If the default model weights provided by the general video detection pipeline are not satisfactory in terms of accuracy or speed for your specific scenario, you can attempt to fine-tune the existing model using your own domain-specific or application-specific data to improve the recognition performance of the general video detection pipeline in your scenario.
Since the general video detection pipeline includes a video detection module, if the performance of the pipeline does not meet your expectations, you need to refer to the Secondary Development section in the Video Detection Module Development Tutorial and fine-tune the video detection model using your private dataset.
After completing the fine-tuning with your private dataset, you will obtain the local model weight file.
If you need to use the fine-tuned model weights, simply modify the pipeline configuration file by replacing the path to the fine-tuned model weights with the corresponding location in the pipeline configuration file.
......
Pipeline:
model: YOWO #可修改为微调后模型的本地路径
device: "gpu"
batch_size: 1
......
Subsequently, refer to the command-line method or Python script method in the local experience to load the modified production line configuration file.
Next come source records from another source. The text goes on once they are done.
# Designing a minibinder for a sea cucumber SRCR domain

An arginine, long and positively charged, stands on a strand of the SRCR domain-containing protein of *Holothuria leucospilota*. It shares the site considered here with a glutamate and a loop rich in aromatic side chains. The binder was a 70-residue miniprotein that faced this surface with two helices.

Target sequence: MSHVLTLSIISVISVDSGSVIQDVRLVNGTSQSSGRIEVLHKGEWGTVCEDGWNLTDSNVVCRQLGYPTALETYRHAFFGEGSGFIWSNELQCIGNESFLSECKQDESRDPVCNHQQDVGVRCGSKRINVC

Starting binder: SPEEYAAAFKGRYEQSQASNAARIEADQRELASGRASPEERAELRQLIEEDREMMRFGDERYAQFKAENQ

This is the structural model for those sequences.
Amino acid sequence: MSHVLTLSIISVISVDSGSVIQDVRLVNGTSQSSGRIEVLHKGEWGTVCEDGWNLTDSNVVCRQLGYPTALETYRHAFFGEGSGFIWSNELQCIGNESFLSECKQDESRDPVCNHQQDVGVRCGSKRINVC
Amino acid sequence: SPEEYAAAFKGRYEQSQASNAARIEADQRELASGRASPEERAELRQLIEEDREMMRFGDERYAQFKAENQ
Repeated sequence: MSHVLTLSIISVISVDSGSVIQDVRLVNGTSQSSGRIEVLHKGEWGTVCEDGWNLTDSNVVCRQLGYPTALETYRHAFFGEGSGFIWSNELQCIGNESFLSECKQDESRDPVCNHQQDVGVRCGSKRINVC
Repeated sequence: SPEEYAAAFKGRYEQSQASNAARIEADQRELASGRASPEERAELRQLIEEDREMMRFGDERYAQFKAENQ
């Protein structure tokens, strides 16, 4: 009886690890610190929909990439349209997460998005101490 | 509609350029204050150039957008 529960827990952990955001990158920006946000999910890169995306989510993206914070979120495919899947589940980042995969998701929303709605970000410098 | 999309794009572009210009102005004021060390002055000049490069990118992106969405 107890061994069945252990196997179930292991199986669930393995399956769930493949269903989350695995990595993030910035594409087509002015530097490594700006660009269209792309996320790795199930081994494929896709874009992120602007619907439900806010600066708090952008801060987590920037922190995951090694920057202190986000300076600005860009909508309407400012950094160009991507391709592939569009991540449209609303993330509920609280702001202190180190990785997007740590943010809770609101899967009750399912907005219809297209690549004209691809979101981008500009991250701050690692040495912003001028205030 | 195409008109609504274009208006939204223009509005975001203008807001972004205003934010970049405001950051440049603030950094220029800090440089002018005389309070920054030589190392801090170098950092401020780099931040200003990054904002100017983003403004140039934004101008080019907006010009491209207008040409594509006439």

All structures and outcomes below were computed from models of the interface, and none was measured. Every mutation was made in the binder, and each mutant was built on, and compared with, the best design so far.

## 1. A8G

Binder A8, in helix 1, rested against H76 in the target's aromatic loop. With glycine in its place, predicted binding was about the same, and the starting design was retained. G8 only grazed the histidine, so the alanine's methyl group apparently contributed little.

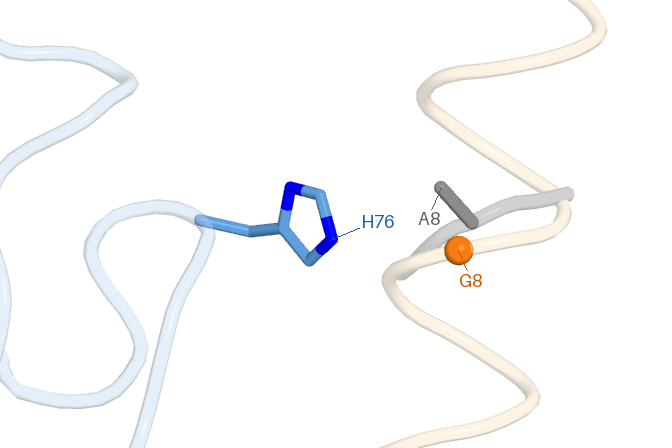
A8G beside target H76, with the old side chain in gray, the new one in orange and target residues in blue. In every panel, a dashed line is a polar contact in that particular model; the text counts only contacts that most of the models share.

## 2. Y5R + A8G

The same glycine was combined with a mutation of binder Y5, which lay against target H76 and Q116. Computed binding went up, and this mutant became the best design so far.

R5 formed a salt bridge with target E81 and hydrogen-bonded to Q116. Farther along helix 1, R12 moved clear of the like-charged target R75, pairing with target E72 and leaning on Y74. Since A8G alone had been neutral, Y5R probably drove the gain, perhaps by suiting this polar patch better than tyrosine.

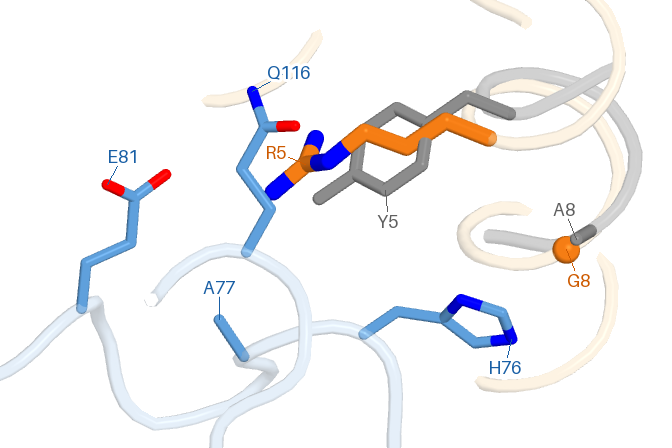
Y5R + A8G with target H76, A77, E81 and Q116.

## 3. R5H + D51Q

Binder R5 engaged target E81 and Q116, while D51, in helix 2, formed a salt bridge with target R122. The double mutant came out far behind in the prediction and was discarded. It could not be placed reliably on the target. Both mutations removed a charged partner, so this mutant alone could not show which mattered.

PaddleX supports a variety of mainstream hardware devices, including NVIDIA GPU, Kunlunxin XPU, Ascend NPU, and Cambricon MLU. Simply modify the --device parameter to seamlessly switch between different hardware devices.
For example, if you use Ascend NPU for video detection in the production line, the command used is:
paddlex --pipeline video_detection --input HorseRiding.avi --device npu:0
If you want to use the General Video Detection Production Line on a wider variety of hardware, please refer to the PaddleX Multi-Device Usage Guide.